▶ Excerpted data:
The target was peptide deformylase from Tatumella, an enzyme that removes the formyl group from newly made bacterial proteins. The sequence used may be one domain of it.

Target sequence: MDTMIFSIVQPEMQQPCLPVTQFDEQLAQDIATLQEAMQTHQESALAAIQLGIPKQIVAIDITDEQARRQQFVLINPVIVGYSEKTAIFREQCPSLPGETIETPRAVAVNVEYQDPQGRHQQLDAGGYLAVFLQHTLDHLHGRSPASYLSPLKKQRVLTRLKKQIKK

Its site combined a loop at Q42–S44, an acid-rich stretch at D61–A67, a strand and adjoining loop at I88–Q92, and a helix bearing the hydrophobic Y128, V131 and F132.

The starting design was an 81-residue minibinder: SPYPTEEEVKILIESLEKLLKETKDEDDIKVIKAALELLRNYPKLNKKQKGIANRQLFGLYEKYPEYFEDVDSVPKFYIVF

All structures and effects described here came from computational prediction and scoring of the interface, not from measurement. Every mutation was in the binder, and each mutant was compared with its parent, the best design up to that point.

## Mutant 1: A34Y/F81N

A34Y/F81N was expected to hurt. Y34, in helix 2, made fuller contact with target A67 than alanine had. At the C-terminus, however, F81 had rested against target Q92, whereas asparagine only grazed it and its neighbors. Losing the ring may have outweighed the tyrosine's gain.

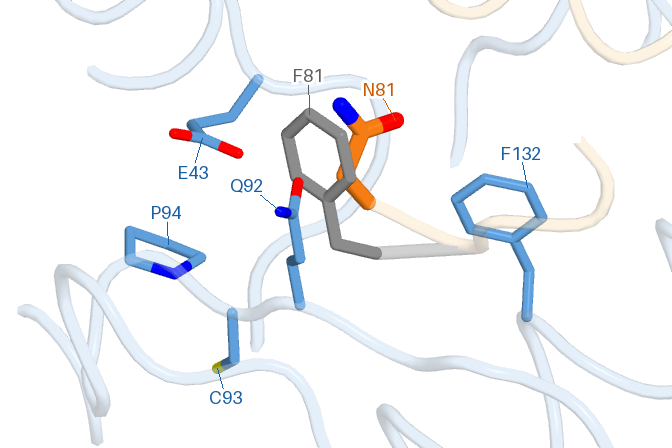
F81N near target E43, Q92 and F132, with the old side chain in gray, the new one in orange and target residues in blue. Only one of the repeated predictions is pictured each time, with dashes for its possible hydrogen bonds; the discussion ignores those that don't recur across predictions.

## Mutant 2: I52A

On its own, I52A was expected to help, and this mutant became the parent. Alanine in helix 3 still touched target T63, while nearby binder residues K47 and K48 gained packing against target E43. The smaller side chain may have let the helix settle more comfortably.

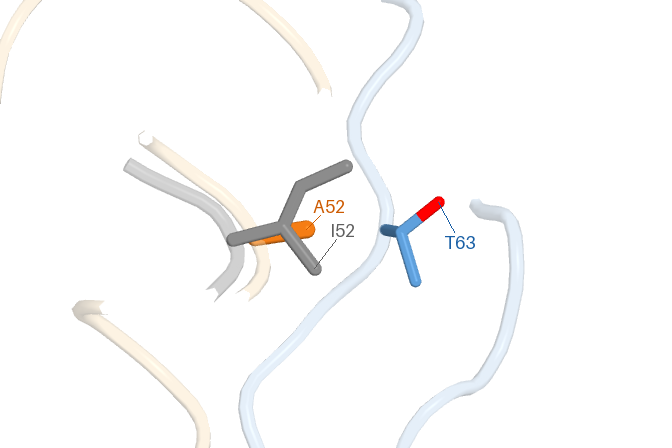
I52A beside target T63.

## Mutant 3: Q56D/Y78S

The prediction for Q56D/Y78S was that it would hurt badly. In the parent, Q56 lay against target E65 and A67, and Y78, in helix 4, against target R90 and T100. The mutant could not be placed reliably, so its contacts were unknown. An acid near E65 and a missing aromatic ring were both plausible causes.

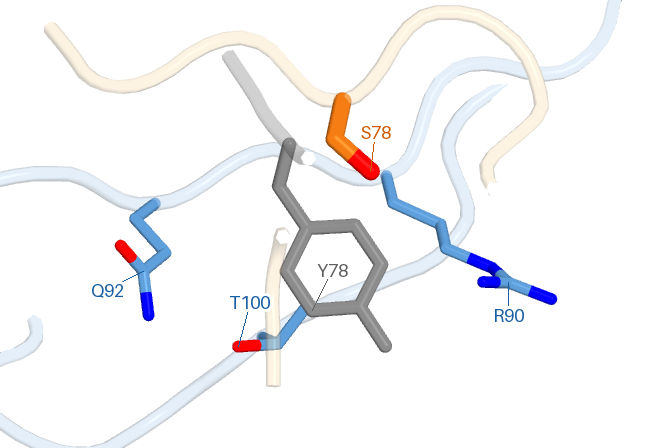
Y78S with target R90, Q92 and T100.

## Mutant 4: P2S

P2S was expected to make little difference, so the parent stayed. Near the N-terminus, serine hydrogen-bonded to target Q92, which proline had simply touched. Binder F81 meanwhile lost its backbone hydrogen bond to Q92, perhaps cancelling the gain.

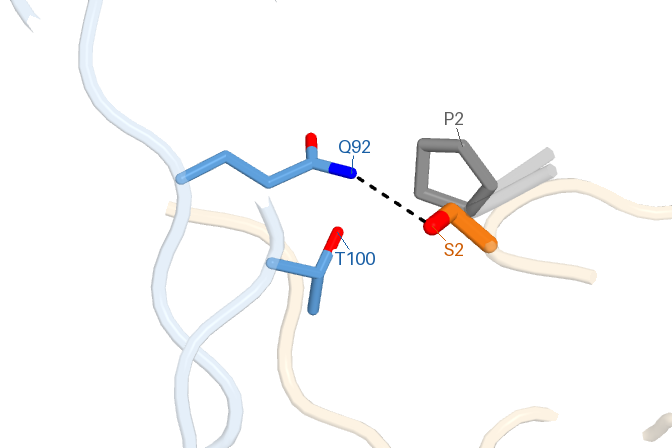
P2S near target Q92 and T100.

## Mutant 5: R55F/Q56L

▶ Task prompt:
Using the listing above, repeat word for word each line from the one with "Its site combined" down to the one with "## Mutant 2: I52A", both included. Omit all pictures.

▶ Task response:
Its site combined a loop at Q42–S44, an acid-rich stretch at D61–A67, a strand and adjoining loop at I88–Q92, and a helix bearing the hydrophobic Y128, V131 and F132.

The starting design was an 81-residue minibinder: SPYPTEEEVKILIESLEKLLKETKDEDDIKVIKAALELLRNYPKLNKKQKGIANRQLFGLYEKYPEYFEDVDSVPKFYIVF

All structures and effects described here came from computational prediction and scoring of the interface, not from measurement. Every mutation was in the binder, and each mutant was compared with its parent, the best design up to that point.

## Mutant 1: A34Y/F81N

A34Y/F81N was expected to hurt. Y34, in helix 2, made fuller contact with target A67 than alanine had. At the C-terminus, however, F81 had rested against target Q92, whereas asparagine only grazed it and its neighbors. Losing the ring may have outweighed the tyrosine's gain.

F81N near target E43, Q92 and F132, with the old side chain in gray, the new one in orange and target residues in blue. Only one of the repeated predictions is pictured each time, with dashes for its possible hydrogen bonds; the discussion ignores those that don't recur across predictions.

## Mutant 2: I52A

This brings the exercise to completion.